======== Exercise data

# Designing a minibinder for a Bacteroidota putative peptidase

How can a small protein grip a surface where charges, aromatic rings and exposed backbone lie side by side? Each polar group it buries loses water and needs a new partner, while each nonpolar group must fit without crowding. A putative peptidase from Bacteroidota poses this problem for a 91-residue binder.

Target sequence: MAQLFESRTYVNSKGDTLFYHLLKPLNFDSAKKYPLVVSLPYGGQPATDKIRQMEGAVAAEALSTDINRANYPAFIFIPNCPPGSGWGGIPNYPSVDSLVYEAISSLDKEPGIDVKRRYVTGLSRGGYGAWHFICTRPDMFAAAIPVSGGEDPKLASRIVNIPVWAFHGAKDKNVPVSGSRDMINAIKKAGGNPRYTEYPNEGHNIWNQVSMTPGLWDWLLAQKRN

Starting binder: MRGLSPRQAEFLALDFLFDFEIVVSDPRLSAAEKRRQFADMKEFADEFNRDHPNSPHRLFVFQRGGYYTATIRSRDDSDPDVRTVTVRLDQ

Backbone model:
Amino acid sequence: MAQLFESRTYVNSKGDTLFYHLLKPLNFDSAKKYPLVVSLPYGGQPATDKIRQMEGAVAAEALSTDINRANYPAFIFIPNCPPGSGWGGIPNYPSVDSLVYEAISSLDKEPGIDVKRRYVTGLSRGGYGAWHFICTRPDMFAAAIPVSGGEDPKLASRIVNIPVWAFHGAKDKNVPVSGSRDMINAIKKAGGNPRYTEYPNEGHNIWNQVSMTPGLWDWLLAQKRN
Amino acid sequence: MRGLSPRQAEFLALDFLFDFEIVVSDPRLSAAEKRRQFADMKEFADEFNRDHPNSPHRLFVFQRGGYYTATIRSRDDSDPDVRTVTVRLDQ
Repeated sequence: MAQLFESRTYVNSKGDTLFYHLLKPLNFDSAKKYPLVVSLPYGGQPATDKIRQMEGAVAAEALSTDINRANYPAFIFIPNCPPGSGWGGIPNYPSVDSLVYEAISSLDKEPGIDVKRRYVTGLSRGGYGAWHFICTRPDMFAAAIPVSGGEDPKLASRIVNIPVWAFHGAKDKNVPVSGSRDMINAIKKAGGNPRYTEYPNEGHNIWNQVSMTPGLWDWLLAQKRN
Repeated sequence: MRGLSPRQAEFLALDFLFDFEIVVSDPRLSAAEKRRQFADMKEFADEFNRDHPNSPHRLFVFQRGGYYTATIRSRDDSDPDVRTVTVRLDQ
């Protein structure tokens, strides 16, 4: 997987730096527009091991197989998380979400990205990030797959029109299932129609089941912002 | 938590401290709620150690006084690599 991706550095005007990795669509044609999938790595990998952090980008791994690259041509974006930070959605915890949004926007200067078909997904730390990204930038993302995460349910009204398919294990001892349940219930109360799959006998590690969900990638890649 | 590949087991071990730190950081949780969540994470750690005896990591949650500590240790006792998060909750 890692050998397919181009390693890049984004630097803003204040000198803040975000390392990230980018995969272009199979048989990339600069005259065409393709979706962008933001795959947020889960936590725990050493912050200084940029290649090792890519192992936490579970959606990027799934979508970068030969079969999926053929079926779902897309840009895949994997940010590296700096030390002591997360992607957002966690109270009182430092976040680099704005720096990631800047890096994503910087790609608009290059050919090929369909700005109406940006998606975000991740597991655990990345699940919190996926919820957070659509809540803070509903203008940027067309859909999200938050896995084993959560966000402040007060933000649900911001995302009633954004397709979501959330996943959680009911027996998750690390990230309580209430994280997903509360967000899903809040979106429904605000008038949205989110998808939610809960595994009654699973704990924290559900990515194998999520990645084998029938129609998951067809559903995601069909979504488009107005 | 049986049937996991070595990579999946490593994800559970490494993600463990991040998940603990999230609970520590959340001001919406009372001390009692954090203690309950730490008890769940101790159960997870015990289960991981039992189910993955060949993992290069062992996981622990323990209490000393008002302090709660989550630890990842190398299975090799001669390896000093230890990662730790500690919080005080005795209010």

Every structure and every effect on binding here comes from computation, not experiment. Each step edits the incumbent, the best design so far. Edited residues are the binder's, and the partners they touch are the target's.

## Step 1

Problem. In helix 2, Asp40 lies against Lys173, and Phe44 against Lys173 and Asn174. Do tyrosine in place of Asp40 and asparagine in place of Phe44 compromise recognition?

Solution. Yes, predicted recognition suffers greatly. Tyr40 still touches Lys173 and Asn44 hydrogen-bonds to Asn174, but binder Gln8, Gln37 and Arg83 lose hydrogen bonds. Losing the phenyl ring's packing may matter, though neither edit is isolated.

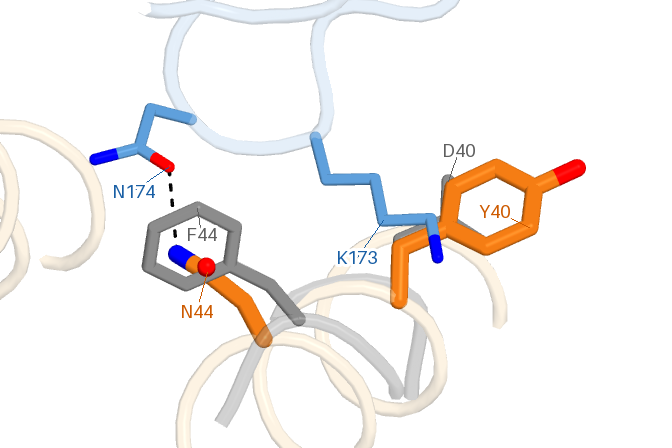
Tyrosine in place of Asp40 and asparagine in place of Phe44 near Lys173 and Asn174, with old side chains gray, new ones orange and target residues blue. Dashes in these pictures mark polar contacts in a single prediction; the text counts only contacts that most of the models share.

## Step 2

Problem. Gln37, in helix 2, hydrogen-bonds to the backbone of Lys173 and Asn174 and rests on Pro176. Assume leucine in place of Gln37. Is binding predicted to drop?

================

**Work required**
Pictures must be left out. Repeat exactly the lines from the one containing "Every structure and" through the final line of the data.

**Response box**
Every structure and every effect on binding here comes from computation, not experiment. Each step edits the incumbent, the best design so far. Edited residues are the binder's, and the partners they touch are the target's.

## Step 1

Problem. In helix 2, Asp40 lies against Lys173, and Phe44 against Lys173 and Asn174. Do tyrosine in place of Asp40 and asparagine in place of Phe44 compromise recognition?

Solution. Yes, predicted recognition suffers greatly. Tyr40 still touches Lys173 and Asn44 hydrogen-bonds to Asn174, but binder Gln8, Gln37 and Arg83 lose hydrogen bonds. Losing the phenyl ring's packing may matter, though neither edit is isolated.

Tyrosine in place of Asp40 and asparagine in place of Phe44 near Lys173 and Asn174, with old side chains gray, new ones orange and target residues blue. Dashes in these pictures mark polar contacts in a single prediction; the text counts only contacts that most of the models share.

## Step 2

Problem. Gln37, in helix 2, hydrogen-bonds to the backbone of Lys173 and Asn174 and rests on Pro176. Assume leucine in place of Gln37. Is binding predicted to drop?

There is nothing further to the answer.